# How to compact a graph ?

Hi everybody. Given the following graph, circo outputs me the graphic you can see in the attachments.

digraph test {
root=node_l0_0
node_l0_0 -> node_l1_0
node_l1_0 -> node_l2_0
node_l2_0 -> node_l3_0
node_l3_0 -> node_l4_0
node_l3_0 -> node_l4_1
node_l2_0 -> node_l3_1
node_l3_1 -> node_l4_2
node_l3_1 -> node_l4_3
node_l1_0 -> node_l2_1
node_l2_1 -> node_l3_2
node_l3_2 -> node_l4_4
node_l3_2 -> node_l4_5
node_l2_1 -> node_l3_3
node_l3_3 -> node_l4_6
node_l3_3 -> node_l4_7
node_l0_0 -> node_l1_1
node_l1_1 -> node_l2_2
node_l2_2 -> node_l3_4
node_l3_4 -> node_l4_8
node_l3_4 -> node_l4_9
node_l2_2 -> node_l3_5
node_l3_5 -> node_l4_10
node_l3_5 -> node_l4_11
node_l1_1 -> node_l2_3
node_l2_3 -> node_l3_6
node_l3_6 -> node_l4_12
node_l3_6 -> node_l4_13
node_l2_3 -> node_l3_7
node_l3_7 -> node_l4_14
node_l3_7 -> node_l4_15
}

Does everyone know how can I compact this output ? I've already tried to use edge min lengths and costs (weights) but that didn't work. Thank you.

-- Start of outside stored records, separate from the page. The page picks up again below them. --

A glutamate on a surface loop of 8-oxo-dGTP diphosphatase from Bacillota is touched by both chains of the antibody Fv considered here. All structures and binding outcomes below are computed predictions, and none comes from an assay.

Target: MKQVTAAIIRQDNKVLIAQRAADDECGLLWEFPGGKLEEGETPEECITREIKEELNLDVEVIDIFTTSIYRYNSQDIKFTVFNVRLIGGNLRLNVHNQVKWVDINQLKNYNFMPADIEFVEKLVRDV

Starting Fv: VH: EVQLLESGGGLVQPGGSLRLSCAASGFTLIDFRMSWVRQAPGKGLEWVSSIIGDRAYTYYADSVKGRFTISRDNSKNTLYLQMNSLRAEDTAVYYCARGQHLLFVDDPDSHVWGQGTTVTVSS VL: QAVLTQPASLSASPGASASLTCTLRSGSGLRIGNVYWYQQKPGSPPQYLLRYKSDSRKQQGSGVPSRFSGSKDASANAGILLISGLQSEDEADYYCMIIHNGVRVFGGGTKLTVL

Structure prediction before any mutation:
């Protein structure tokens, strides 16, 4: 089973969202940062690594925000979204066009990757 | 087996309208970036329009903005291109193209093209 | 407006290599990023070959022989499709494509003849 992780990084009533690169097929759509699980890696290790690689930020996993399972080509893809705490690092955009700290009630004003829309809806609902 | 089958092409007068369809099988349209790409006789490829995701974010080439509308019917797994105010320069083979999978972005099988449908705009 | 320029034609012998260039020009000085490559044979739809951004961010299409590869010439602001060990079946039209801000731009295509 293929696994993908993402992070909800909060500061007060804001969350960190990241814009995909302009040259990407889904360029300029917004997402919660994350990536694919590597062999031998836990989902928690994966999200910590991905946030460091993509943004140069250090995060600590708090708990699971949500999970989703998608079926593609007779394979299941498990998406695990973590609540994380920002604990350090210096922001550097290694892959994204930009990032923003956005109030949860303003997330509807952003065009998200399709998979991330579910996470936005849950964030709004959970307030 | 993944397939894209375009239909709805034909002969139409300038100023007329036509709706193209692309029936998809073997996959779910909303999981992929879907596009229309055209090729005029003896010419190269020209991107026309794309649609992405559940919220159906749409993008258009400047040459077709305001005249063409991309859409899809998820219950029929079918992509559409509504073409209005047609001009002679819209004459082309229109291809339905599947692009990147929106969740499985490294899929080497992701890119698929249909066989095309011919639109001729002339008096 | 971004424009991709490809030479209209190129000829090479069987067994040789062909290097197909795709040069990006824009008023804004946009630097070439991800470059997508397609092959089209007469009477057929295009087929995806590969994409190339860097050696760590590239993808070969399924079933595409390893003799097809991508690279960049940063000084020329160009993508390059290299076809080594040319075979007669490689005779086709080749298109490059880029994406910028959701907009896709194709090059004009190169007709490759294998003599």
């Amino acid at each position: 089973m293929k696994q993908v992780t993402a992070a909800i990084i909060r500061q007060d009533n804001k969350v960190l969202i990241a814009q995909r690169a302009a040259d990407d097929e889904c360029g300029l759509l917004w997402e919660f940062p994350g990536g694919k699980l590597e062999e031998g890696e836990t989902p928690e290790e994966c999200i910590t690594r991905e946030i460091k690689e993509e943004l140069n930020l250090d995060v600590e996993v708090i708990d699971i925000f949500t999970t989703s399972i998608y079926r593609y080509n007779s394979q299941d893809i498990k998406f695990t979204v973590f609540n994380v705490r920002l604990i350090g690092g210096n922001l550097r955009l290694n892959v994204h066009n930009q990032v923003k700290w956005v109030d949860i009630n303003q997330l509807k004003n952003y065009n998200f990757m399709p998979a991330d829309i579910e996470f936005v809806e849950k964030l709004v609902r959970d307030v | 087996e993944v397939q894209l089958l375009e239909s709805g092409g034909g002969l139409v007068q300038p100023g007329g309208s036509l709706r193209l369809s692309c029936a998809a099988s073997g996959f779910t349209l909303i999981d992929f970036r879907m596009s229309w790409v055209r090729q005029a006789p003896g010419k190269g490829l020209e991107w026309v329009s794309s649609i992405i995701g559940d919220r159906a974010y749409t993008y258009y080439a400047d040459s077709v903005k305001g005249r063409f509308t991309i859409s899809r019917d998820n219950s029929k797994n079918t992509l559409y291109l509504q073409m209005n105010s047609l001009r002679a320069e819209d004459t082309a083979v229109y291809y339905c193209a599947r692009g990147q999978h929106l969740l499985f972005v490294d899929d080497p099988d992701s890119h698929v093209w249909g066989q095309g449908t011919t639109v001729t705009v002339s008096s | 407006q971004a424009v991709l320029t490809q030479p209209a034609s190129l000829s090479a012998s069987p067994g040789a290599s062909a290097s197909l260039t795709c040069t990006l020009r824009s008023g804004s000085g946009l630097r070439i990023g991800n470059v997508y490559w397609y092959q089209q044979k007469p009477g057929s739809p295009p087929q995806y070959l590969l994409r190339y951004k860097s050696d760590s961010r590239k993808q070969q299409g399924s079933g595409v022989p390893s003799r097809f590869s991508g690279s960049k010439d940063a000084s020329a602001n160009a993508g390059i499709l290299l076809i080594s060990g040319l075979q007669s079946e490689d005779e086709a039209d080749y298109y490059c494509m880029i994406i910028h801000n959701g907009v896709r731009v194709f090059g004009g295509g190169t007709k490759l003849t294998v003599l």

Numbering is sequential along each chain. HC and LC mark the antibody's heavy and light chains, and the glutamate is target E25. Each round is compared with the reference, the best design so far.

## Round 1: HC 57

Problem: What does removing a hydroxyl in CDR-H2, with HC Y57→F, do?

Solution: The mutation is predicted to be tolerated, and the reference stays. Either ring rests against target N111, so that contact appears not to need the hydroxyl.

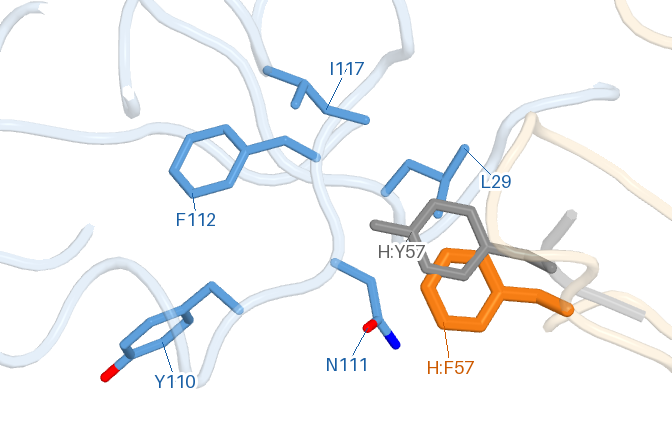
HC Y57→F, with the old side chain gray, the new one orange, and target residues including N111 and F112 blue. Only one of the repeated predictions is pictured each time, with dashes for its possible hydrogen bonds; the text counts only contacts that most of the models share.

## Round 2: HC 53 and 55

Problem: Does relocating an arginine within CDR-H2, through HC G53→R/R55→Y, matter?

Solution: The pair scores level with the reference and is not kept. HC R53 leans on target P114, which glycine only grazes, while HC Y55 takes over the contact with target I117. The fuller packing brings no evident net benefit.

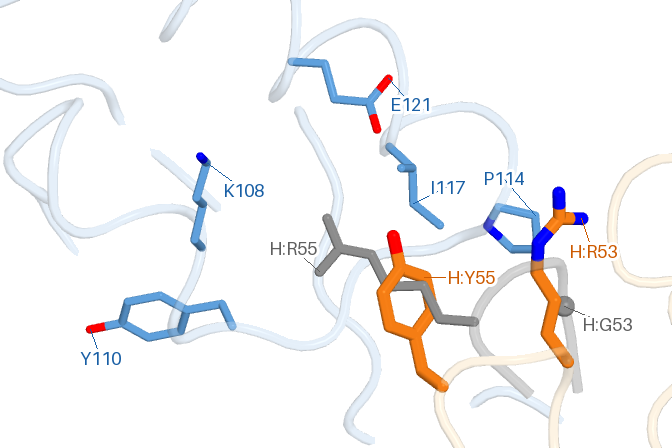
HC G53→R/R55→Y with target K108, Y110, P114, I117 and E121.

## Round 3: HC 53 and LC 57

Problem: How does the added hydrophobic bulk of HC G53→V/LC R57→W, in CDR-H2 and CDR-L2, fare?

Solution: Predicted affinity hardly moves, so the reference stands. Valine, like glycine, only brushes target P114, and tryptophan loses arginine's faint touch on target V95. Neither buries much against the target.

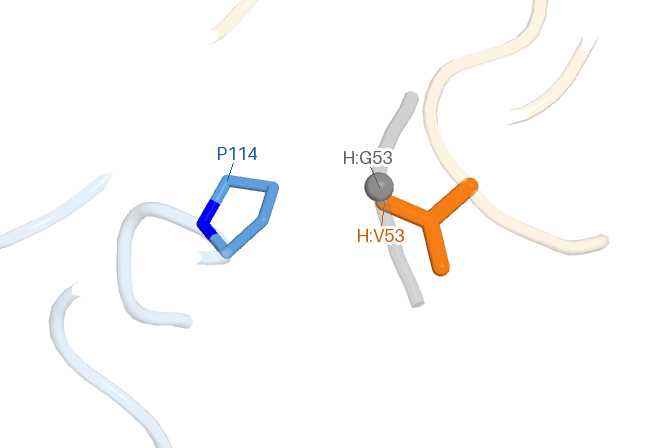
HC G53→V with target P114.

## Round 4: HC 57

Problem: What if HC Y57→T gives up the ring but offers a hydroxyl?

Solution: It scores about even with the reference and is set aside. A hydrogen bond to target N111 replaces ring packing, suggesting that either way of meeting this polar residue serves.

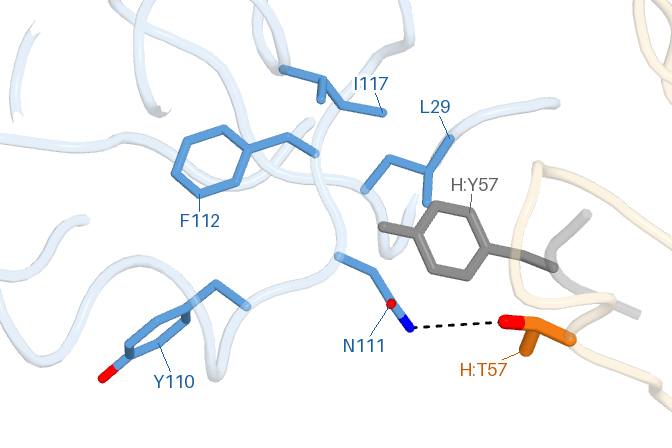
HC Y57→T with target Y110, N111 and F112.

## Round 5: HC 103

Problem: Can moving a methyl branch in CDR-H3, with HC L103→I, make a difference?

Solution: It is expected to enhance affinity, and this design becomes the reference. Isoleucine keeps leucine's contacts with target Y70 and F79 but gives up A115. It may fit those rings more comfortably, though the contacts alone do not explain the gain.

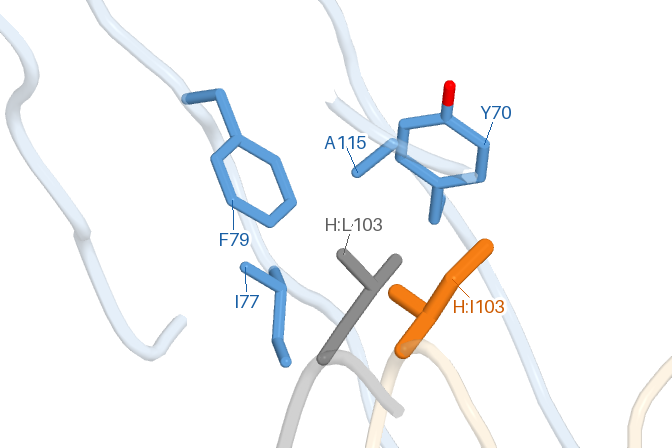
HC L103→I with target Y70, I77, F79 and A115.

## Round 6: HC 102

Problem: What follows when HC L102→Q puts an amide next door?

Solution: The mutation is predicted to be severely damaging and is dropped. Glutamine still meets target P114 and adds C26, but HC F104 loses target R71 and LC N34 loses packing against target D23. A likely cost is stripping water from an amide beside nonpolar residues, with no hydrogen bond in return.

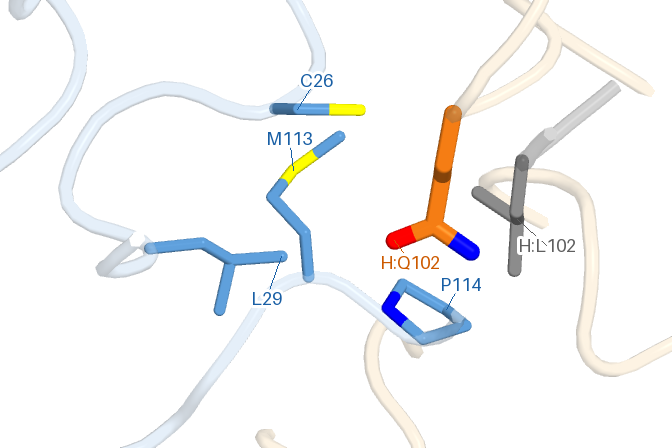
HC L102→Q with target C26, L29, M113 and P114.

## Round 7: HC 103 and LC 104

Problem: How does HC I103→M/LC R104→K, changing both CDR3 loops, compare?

### How to compact a graph ?

A binary tree, as you have, is tough for circo, since it approximates subgraphs as circular disks since the subgraphs may be attached at any angle to the parent graph. Here, though, the input is very regular and the subgraphs are very tall but thin (or vice versa). Since circo uses the larger value, a lot of space is wasted.